START DATA FOR ANALYSIS

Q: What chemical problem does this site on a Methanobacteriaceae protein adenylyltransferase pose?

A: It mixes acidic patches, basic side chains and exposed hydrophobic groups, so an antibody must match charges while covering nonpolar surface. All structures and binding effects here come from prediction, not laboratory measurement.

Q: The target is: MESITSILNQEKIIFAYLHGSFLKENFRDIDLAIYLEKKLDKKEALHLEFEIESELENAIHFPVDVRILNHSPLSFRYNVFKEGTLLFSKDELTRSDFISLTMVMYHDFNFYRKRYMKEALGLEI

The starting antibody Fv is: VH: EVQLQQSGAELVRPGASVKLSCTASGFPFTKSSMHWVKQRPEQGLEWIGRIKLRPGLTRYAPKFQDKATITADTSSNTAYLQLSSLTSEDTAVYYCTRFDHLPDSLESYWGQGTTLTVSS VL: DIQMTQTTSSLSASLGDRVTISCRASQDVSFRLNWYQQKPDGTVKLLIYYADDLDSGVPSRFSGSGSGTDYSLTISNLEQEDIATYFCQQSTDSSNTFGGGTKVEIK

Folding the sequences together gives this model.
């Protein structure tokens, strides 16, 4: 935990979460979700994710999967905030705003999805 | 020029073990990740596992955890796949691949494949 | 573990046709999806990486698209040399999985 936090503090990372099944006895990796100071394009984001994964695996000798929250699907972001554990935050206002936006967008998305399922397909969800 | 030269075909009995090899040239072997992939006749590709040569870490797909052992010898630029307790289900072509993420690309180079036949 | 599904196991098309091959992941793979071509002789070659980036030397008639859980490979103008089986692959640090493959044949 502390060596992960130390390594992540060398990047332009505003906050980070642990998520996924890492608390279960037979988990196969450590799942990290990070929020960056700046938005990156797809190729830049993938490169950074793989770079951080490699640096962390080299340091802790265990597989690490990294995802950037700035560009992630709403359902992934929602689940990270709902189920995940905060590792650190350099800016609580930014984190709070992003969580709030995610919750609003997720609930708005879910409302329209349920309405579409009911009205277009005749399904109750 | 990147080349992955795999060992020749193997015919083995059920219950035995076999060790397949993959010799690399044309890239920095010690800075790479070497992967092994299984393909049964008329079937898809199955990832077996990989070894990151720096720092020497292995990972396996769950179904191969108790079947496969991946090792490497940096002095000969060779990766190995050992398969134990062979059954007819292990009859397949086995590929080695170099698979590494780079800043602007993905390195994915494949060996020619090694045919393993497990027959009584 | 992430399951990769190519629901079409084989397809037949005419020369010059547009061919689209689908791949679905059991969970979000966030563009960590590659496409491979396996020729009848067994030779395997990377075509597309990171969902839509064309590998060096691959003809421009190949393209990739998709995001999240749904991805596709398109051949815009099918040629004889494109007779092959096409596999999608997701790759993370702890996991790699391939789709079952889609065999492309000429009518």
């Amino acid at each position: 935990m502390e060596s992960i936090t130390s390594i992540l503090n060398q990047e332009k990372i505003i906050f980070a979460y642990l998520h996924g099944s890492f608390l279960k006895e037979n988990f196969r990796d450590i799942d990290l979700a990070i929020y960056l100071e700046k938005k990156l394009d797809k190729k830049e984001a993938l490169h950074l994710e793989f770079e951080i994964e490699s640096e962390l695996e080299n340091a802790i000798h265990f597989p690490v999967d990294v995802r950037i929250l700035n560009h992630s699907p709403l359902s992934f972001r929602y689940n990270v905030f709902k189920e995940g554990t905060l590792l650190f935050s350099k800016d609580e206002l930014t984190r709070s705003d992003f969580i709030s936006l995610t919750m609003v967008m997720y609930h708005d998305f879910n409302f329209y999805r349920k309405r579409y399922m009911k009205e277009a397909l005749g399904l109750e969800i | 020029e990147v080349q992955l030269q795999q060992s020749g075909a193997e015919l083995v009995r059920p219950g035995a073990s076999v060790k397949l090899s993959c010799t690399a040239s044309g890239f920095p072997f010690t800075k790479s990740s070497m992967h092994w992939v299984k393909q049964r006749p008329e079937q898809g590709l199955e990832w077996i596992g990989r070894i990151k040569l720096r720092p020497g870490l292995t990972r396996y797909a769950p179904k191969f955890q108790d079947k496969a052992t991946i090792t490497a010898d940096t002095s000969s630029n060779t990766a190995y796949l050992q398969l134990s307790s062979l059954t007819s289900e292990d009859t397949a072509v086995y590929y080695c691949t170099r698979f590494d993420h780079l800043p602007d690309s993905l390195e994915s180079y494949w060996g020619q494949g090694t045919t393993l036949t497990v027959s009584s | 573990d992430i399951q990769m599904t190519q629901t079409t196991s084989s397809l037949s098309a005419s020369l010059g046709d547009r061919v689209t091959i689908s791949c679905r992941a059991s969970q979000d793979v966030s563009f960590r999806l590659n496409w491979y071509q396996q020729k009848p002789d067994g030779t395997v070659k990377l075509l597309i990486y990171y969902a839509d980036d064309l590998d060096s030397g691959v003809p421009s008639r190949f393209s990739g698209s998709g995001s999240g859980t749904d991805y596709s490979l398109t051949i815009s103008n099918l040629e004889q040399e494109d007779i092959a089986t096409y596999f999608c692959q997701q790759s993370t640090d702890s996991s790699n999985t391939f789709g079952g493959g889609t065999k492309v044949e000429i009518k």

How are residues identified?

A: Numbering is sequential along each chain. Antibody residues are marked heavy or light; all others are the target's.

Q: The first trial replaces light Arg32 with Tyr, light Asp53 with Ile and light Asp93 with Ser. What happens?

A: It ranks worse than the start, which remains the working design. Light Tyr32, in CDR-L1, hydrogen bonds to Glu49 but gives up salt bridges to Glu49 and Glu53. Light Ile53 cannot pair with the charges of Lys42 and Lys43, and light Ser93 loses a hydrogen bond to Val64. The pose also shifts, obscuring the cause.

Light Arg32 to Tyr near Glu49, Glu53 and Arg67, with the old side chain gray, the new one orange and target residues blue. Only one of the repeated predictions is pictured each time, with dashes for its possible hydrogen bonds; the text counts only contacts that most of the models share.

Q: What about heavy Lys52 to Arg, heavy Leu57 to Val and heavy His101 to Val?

END DATA FOR ANALYSIS

→ **TO DO**
Line by line, give the material above again exactly.

→ **RESULT OF THIS TASK**
Q: What chemical problem does this site on a Methanobacteriaceae protein adenylyltransferase pose?

A: It mixes acidic patches, basic side chains and exposed hydrophobic groups, so an antibody must match charges while covering nonpolar surface. All structures and binding effects here come from prediction, not laboratory measurement.

Q: The target is: MESITSILNQEKIIFAYLHGSFLKENFRDIDLAIYLEKKLDKKEALHLEFEIESELENAIHFPVDVRILNHSPLSFRYNVFKEGTLLFSKDELTRSDFISLTMVMYHDFNFYRKRYMKEALGLEI

The starting antibody Fv is: VH: EVQLQQSGAELVRPGASVKLSCTASGFPFTKSSMHWVKQRPEQGLEWIGRIKLRPGLTRYAPKFQDKATITADTSSNTAYLQLSSLTSEDTAVYYCTRFDHLPDSLESYWGQGTTLTVSS VL: DIQMTQTTSSLSASLGDRVTISCRASQDVSFRLNWYQQKPDGTVKLLIYYADDLDSGVPSRFSGSGSGTDYSLTISNLEQEDIATYFCQQSTDSSNTFGGGTKVEIK

Folding the sequences together gives this model.
């Protein structure tokens, strides 16, 4: 935990979460979700994710999967905030705003999805 | 020029073990990740596992955890796949691949494949 | 573990046709999806990486698209040399999985 936090503090990372099944006895990796100071394009984001994964695996000798929250699907972001554990935050206002936006967008998305399922397909969800 | 030269075909009995090899040239072997992939006749590709040569870490797909052992010898630029307790289900072509993420690309180079036949 | 599904196991098309091959992941793979071509002789070659980036030397008639859980490979103008089986692959640090493959044949 502390060596992960130390390594992540060398990047332009505003906050980070642990998520996924890492608390279960037979988990196969450590799942990290990070929020960056700046938005990156797809190729830049993938490169950074793989770079951080490699640096962390080299340091802790265990597989690490990294995802950037700035560009992630709403359902992934929602689940990270709902189920995940905060590792650190350099800016609580930014984190709070992003969580709030995610919750609003997720609930708005879910409302329209349920309405579409009911009205277009005749399904109750 | 990147080349992955795999060992020749193997015919083995059920219950035995076999060790397949993959010799690399044309890239920095010690800075790479070497992967092994299984393909049964008329079937898809199955990832077996990989070894990151720096720092020497292995990972396996769950179904191969108790079947496969991946090792490497940096002095000969060779990766190995050992398969134990062979059954007819292990009859397949086995590929080695170099698979590494780079800043602007993905390195994915494949060996020619090694045919393993497990027959009584 | 992430399951990769190519629901079409084989397809037949005419020369010059547009061919689209689908791949679905059991969970979000966030563009960590590659496409491979396996020729009848067994030779395997990377075509597309990171969902839509064309590998060096691959003809421009190949393209990739998709995001999240749904991805596709398109051949815009099918040629004889494109007779092959096409596999999608997701790759993370702890996991790699391939789709079952889609065999492309000429009518």
């Amino acid at each position: 935990m502390e060596s992960i936090t130390s390594i992540l503090n060398q990047e332009k990372i505003i906050f980070a979460y642990l998520h996924g099944s890492f608390l279960k006895e037979n988990f196969r990796d450590i799942d990290l979700a990070i929020y960056l100071e700046k938005k990156l394009d797809k190729k830049e984001a993938l490169h950074l994710e793989f770079e951080i994964e490699s640096e962390l695996e080299n340091a802790i000798h265990f597989p690490v999967d990294v995802r950037i929250l700035n560009h992630s699907p709403l359902s992934f972001r929602y689940n990270v905030f709902k189920e995940g554990t905060l590792l650190f935050s350099k800016d609580e206002l930014t984190r709070s705003d992003f969580i709030s936006l995610t919750m609003v967008m997720y609930h708005d998305f879910n409302f329209y999805r349920k309405r579409y399922m009911k009205e277009a397909l005749g399904l109750e969800i | 020029e990147v080349q992955l030269q795999q060992s020749g075909a193997e015919l083995v009995r059920p219950g035995a073990s076999v060790k397949l090899s993959c010799t690399a040239s044309g890239f920095p072997f010690t800075k790479s990740s070497m992967h092994w992939v299984k393909q049964r006749p008329e079937q898809g590709l199955e990832w077996i596992g990989r070894i990151k040569l720096r720092p020497g870490l292995t990972r396996y797909a769950p179904k191969f955890q108790d079947k496969a052992t991946i090792t490497a010898d940096t002095s000969s630029n060779t990766a190995y796949l050992q398969l134990s307790s062979l059954t007819s289900e292990d009859t397949a072509v086995y590929y080695c691949t170099r698979f590494d993420h780079l800043p602007d690309s993905l390195e994915s180079y494949w060996g020619q494949g090694t045919t393993l036949t497990v027959s009584s | 573990d992430i399951q990769m599904t190519q629901t079409t196991s084989s397809l037949s098309a005419s020369l010059g046709d547009r061919v689209t091959i689908s791949c679905r992941a059991s969970q979000d793979v966030s563009f960590r999806l590659n496409w491979y071509q396996q020729k009848p002789d067994g030779t395997v070659k990377l075509l597309i990486y990171y969902a839509d980036d064309l590998d060096s030397g691959v003809p421009s008639r190949f393209s990739g698209s998709g995001s999240g859980t749904d991805y596709s490979l398109t051949i815009s103008n099918l040629e004889q040399e494109d007779i092959a089986t096409y596999f999608c692959q997701q790759s993370t640090d702890s996991s790699n999985t391939f789709g079952g493959g889609t065999k492309v044949e000429i009518k």

How are residues identified?

A: Numbering is sequential along each chain. Antibody residues are marked heavy or light; all others are the target's.

Q: The first trial replaces light Arg32 with Tyr, light Asp53 with Ile and light Asp93 with Ser. What happens?

A: It ranks worse than the start, which remains the working design. Light Tyr32, in CDR-L1, hydrogen bonds to Glu49 but gives up salt bridges to Glu49 and Glu53. Light Ile53 cannot pair with the charges of Lys42 and Lys43, and light Ser93 loses a hydrogen bond to Val64. The pose also shifts, obscuring the cause.

Light Arg32 to Tyr near Glu49, Glu53 and Arg67, with the old side chain gray, the new one orange and target residues blue. Only one of the repeated predictions is pictured each time, with dashes for its possible hydrogen bonds; the text counts only contacts that most of the models share.

Q: What about heavy Lys52 to Arg, heavy Leu57 to Val and heavy His101 to Val?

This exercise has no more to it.